Личная история госпожи Нийе, даже со всеми лакунами и умолчаниями, была бы более уместна в древних легендах и преданиях. Она родилась на столичной планете, достаточно близко к вершинам правящего Дома, чтобы ей, невзирая на внешний вид и базовые параметры, выдали полные права. Почти полные — «без разрешения на воспроизводство». Определенно не «слава Обновлению», но «слава Правящим». Тем не менее, отпрыска куда более стандартно выглядящих родителей услали подальше — сначала в космическое училище охранителей, потом в гвардию. Оттуда ее по окончанию стандартного тридцатилетнего контракта попросили удалиться. В полсотни с небольшим оказаться не на службе и нежеланной дома — сомнительное удовольствие, но госпожа Нийе не пала духом: она пошла учиться на формовщика. После чего работала на окраине обитаемой галактики, почти за границами Великого Круга Бытия Разумных, пока тот проект не закрыли за недостатком ресурсов.

Госпожа Нийе — чьей работой были довольны — получила право приобрести некоторую часть техники, не подлежавшей эвакуации, и оказалась счастливой владелицей хорошо оборудованного катера. В нем она и следовала к новому месту работы, когда их канал разрезало очередным эхом Сдвига. Большой транспортник, по всей видимости, погиб, а госпожу Нийе, к ее счастливому изумлению, выбросило в нашем пространстве. В нашем — это значит внизу.

Теперь представьте себе состояние администрации, на которую из черных небес падает — в наших-то обстоятельствах — настоящий формовщик. Со специализированным образованием и опытом успешной работы.

Когда у нас от всей системы «дырок», соединявшей Великий Круг Бытия Разумных, осталась одна, работающая половину года, и та ведет в необитаемую систему, где торчит одна-единственная планета, на которой еще при правлении прошлого Дома начали формовку, да после Сдвига окончательно забросили. Не последний шанс, а так… издевательство. Потому что ни ресурсов, ни специалистов.

Падает и оказывается… абсолютно невыносимым. Даже не так, как невыносимы родившиеся на верхних уровнях правящего Дома, а как, должно быть, чистокровные дарт'анг, родившиеся там же и еще недавно лепившие своими лапами целую планету, как пирожок. Например, совершенно не разделяет установившегося взгляда на «бешенство сенсов» и принимаемые профилактические меры — посему администрацию клеймит такими выражениями, которых на планете и не слыхали, но подозревают, что это несмываемые оскорбления.

Нельзя выгнать, нельзя убить, нельзя… ничего нельзя — пострадают драгоценные знания, драгоценный разум.
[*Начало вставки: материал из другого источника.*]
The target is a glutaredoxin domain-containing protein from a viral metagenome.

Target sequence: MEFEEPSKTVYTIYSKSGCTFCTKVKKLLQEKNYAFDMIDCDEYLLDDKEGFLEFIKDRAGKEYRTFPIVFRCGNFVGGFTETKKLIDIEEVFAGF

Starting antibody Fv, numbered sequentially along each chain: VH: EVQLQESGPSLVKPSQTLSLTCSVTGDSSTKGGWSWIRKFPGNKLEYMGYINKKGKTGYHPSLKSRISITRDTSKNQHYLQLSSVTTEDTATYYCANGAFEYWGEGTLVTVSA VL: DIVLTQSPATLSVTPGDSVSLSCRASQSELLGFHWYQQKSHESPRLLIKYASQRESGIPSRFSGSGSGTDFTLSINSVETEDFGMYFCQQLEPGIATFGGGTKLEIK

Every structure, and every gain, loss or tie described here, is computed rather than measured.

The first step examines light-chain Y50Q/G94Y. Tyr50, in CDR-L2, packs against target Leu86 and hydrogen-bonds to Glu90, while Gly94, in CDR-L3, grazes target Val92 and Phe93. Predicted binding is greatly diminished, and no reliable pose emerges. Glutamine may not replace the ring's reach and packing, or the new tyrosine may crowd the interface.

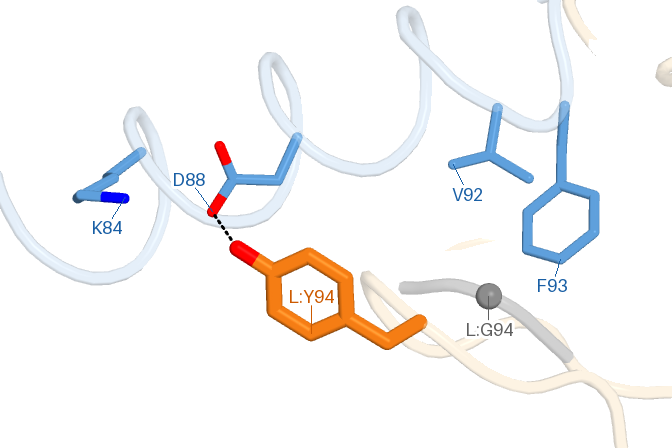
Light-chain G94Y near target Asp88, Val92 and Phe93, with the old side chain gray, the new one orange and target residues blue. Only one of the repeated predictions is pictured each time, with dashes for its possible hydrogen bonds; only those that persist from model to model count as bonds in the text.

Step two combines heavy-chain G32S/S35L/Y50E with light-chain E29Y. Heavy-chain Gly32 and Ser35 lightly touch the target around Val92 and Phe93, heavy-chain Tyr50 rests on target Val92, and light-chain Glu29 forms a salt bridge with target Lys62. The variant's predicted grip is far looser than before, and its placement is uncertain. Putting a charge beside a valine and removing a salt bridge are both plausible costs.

Можно только — почти силой — вытолкнуть на Проект как только это станет возможно, и вытолкнуть не руководителем, а подчиненной при двух старших, и надеяться, что они удержат чудовище в руках. Впрочем, если и не удержат — кого она там будет разлагать — неграждан?

В начале пути наивен был не только я. Не только мы. Те-кто-внизу, враги, тоже были неопытны — или не так еще плохи.

Что госпожа Нийе скрыла какую-то, не последнюю, часть своей личной истории, очевидно было всем, кто общался с ней хотя бы недолго. Я предполагал и догадывался, что в этой истории были и какие-то криминальные эпизоды, судя по манерам госпожи Нийе, но держал свои соображения при себе. Не хотел ни вновь получать когтями по ушам, ни стать источником сплетен и домыслов.